* [Data extracted from a collection]:
——————————

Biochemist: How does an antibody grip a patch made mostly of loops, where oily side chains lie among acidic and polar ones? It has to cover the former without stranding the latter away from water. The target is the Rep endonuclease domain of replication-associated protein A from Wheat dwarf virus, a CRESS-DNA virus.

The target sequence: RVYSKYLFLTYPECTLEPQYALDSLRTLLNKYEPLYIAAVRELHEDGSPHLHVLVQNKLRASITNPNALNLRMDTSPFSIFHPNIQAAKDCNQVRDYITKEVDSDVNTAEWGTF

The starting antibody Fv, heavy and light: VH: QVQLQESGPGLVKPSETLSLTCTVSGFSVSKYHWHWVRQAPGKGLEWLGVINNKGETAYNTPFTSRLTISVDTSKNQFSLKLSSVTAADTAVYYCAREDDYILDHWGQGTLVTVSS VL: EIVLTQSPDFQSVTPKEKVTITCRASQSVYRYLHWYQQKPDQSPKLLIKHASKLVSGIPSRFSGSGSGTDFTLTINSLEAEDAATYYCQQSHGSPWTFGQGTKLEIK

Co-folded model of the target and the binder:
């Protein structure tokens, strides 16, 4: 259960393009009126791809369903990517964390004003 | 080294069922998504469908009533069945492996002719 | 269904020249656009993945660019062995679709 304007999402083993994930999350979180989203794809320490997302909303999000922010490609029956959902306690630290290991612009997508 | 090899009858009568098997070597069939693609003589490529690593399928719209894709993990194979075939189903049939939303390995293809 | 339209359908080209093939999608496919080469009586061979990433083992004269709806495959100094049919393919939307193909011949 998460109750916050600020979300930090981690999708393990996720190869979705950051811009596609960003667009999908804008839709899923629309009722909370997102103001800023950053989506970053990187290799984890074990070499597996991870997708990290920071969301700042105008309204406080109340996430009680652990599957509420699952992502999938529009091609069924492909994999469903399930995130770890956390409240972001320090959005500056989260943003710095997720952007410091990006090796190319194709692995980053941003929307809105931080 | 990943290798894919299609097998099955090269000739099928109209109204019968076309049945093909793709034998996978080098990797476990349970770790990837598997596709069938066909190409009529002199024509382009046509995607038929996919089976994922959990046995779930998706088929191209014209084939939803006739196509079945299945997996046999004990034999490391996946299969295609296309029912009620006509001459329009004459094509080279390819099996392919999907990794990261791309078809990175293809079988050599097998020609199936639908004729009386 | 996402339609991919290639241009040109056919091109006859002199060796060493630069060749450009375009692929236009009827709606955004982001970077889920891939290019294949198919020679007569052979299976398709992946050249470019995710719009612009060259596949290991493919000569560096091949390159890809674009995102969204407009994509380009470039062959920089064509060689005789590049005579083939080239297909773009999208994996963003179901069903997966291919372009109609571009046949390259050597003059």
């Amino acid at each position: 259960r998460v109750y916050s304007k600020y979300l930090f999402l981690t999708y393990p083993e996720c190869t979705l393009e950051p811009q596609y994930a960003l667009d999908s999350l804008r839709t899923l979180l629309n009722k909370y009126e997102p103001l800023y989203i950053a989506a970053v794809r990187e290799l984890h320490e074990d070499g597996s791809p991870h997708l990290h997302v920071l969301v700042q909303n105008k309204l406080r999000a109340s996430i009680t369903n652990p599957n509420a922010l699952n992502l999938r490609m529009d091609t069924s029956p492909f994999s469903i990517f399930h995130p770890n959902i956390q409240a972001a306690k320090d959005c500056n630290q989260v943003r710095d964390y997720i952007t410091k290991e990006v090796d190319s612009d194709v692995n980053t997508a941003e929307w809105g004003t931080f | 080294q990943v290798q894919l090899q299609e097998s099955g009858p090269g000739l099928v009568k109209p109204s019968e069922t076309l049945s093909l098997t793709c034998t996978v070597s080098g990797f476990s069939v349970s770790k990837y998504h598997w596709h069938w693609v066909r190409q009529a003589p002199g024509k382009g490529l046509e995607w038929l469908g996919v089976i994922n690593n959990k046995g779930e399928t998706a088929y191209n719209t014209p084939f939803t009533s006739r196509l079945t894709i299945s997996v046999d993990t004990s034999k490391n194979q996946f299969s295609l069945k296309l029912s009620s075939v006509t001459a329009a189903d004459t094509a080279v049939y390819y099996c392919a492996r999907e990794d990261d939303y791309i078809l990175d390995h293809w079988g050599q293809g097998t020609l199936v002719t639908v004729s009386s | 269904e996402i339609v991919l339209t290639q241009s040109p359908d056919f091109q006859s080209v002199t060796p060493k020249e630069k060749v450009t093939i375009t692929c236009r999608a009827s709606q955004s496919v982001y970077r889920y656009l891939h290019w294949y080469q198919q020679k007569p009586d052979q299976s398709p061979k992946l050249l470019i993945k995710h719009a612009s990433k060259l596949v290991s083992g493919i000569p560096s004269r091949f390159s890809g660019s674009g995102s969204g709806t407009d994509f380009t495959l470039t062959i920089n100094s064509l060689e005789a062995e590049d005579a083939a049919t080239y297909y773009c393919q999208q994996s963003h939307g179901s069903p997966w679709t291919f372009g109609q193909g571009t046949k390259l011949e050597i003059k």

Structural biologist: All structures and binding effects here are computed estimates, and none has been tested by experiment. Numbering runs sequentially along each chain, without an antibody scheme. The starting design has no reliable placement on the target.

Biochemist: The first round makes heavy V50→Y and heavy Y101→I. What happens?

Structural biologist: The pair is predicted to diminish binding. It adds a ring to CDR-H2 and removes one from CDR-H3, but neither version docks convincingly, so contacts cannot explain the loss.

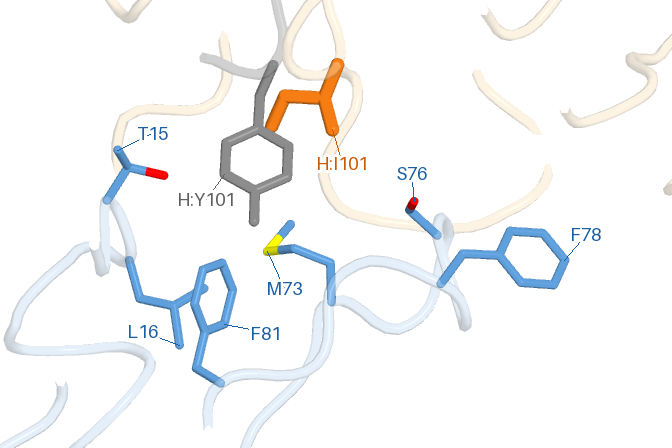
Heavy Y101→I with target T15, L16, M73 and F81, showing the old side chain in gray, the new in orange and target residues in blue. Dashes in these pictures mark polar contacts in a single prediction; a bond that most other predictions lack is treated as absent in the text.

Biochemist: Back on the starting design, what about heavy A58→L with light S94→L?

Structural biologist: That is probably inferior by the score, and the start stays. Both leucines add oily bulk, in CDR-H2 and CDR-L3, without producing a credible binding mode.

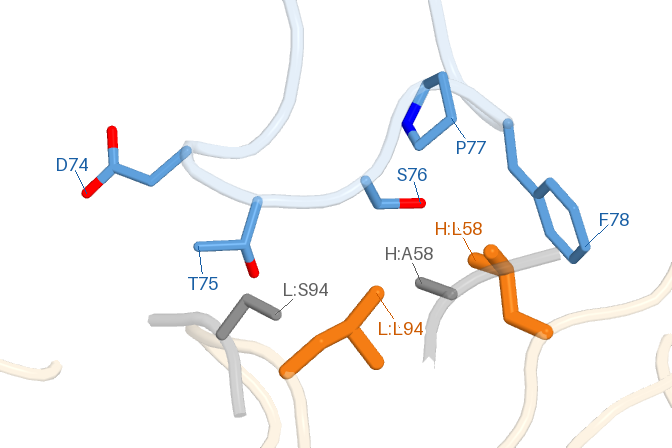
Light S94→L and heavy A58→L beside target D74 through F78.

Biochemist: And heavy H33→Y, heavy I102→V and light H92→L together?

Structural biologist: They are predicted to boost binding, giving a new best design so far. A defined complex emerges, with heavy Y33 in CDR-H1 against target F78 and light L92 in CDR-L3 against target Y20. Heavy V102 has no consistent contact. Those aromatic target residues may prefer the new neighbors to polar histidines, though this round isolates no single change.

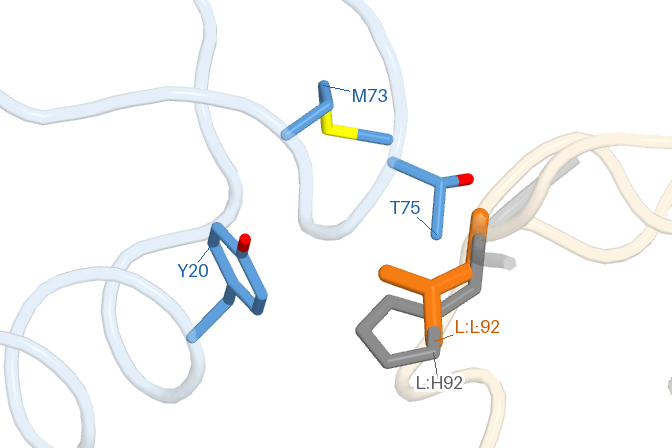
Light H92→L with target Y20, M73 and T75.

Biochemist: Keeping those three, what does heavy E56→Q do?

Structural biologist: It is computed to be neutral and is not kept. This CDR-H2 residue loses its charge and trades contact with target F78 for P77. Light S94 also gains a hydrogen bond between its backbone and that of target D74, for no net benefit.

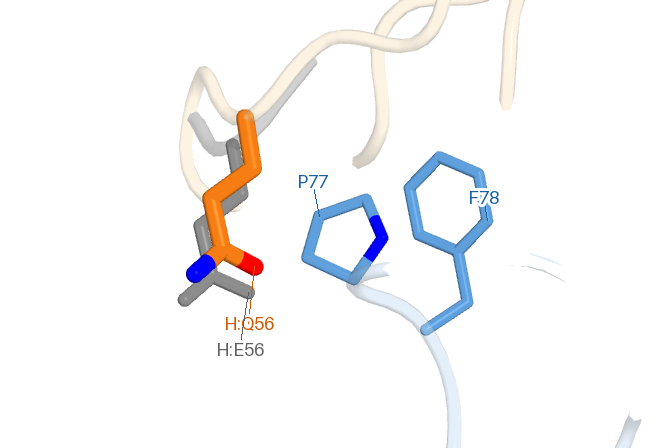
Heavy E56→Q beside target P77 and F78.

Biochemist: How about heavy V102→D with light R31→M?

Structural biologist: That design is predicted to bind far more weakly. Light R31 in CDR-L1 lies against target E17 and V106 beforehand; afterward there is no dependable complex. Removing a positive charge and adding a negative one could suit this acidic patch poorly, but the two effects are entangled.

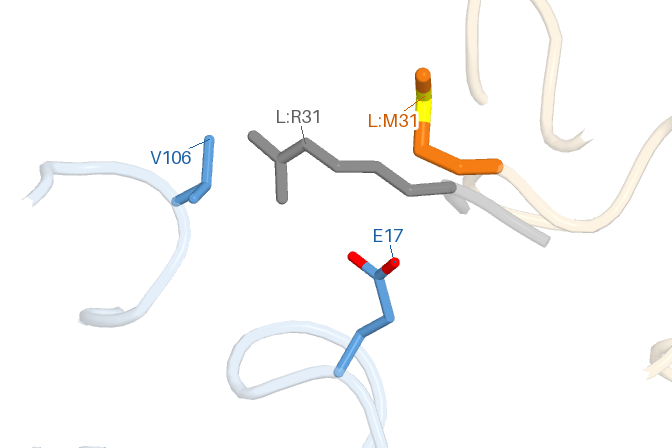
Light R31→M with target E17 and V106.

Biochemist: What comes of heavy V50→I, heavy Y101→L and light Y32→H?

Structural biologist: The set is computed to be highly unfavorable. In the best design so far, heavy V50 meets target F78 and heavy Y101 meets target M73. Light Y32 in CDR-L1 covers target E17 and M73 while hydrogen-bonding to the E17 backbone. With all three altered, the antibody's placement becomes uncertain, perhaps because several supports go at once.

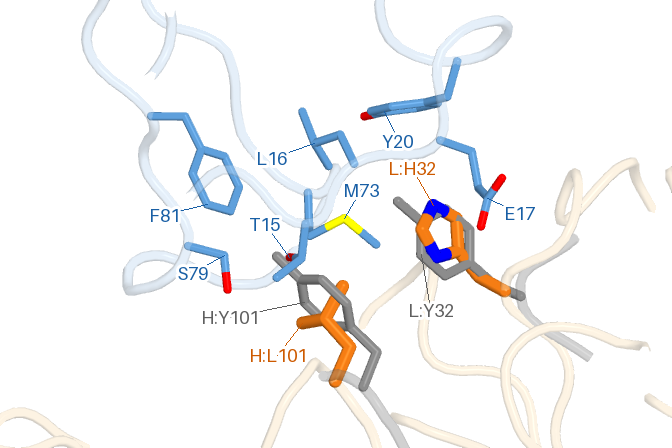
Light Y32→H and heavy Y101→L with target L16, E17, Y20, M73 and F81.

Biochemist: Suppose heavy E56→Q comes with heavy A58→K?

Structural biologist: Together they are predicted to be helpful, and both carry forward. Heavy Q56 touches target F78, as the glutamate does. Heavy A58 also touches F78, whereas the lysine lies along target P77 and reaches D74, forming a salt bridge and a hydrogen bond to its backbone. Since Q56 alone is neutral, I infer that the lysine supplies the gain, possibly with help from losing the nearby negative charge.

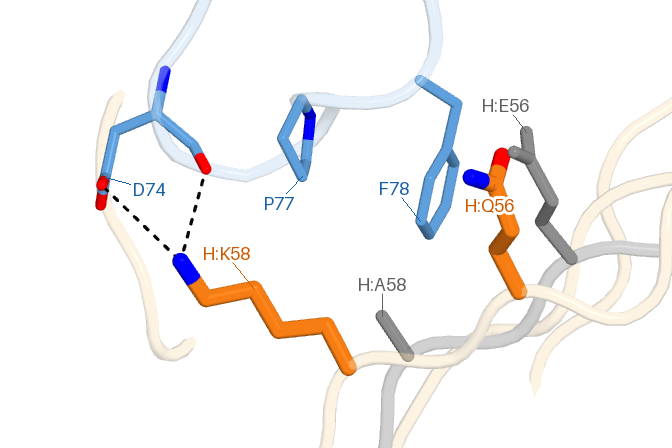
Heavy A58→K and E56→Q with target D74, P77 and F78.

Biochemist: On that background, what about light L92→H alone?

——————————

Would you copy the lines above exactly, starting with the one that has "Biochemist: And heavy" and ending with the one that has "Structural biologist: Together", both included, without the pictures?

* [Answer box]:
Biochemist: And heavy H33→Y, heavy I102→V and light H92→L together?

Structural biologist: They are predicted to boost binding, giving a new best design so far. A defined complex emerges, with heavy Y33 in CDR-H1 against target F78 and light L92 in CDR-L3 against target Y20. Heavy V102 has no consistent contact. Those aromatic target residues may prefer the new neighbors to polar histidines, though this round isolates no single change.

Light H92→L with target Y20, M73 and T75.

Biochemist: Keeping those three, what does heavy E56→Q do?

Structural biologist: It is computed to be neutral and is not kept. This CDR-H2 residue loses its charge and trades contact with target F78 for P77. Light S94 also gains a hydrogen bond between its backbone and that of target D74, for no net benefit.

Heavy E56→Q beside target P77 and F78.

Biochemist: How about heavy V102→D with light R31→M?

Structural biologist: That design is predicted to bind far more weakly. Light R31 in CDR-L1 lies against target E17 and V106 beforehand; afterward there is no dependable complex. Removing a positive charge and adding a negative one could suit this acidic patch poorly, but the two effects are entangled.

Light R31→M with target E17 and V106.

Biochemist: What comes of heavy V50→I, heavy Y101→L and light Y32→H?

Structural biologist: The set is computed to be highly unfavorable. In the best design so far, heavy V50 meets target F78 and heavy Y101 meets target M73. Light Y32 in CDR-L1 covers target E17 and M73 while hydrogen-bonding to the E17 backbone. With all three altered, the antibody's placement becomes uncertain, perhaps because several supports go at once.

Light Y32→H and heavy Y101→L with target L16, E17, Y20, M73 and F81.

Biochemist: Suppose heavy E56→Q comes with heavy A58→K?

Structural biologist: Together they are predicted to be helpful, and both carry forward. Heavy Q56 touches target F78, as the glutamate does. Heavy A58 also touches F78, whereas the lysine lies along target P77 and reaches D74, forming a salt bridge and a hydrogen bond to its backbone. Since Q56 alone is neutral, I infer that the lysine supplies the gain, possibly with help from losing the nearby negative charge.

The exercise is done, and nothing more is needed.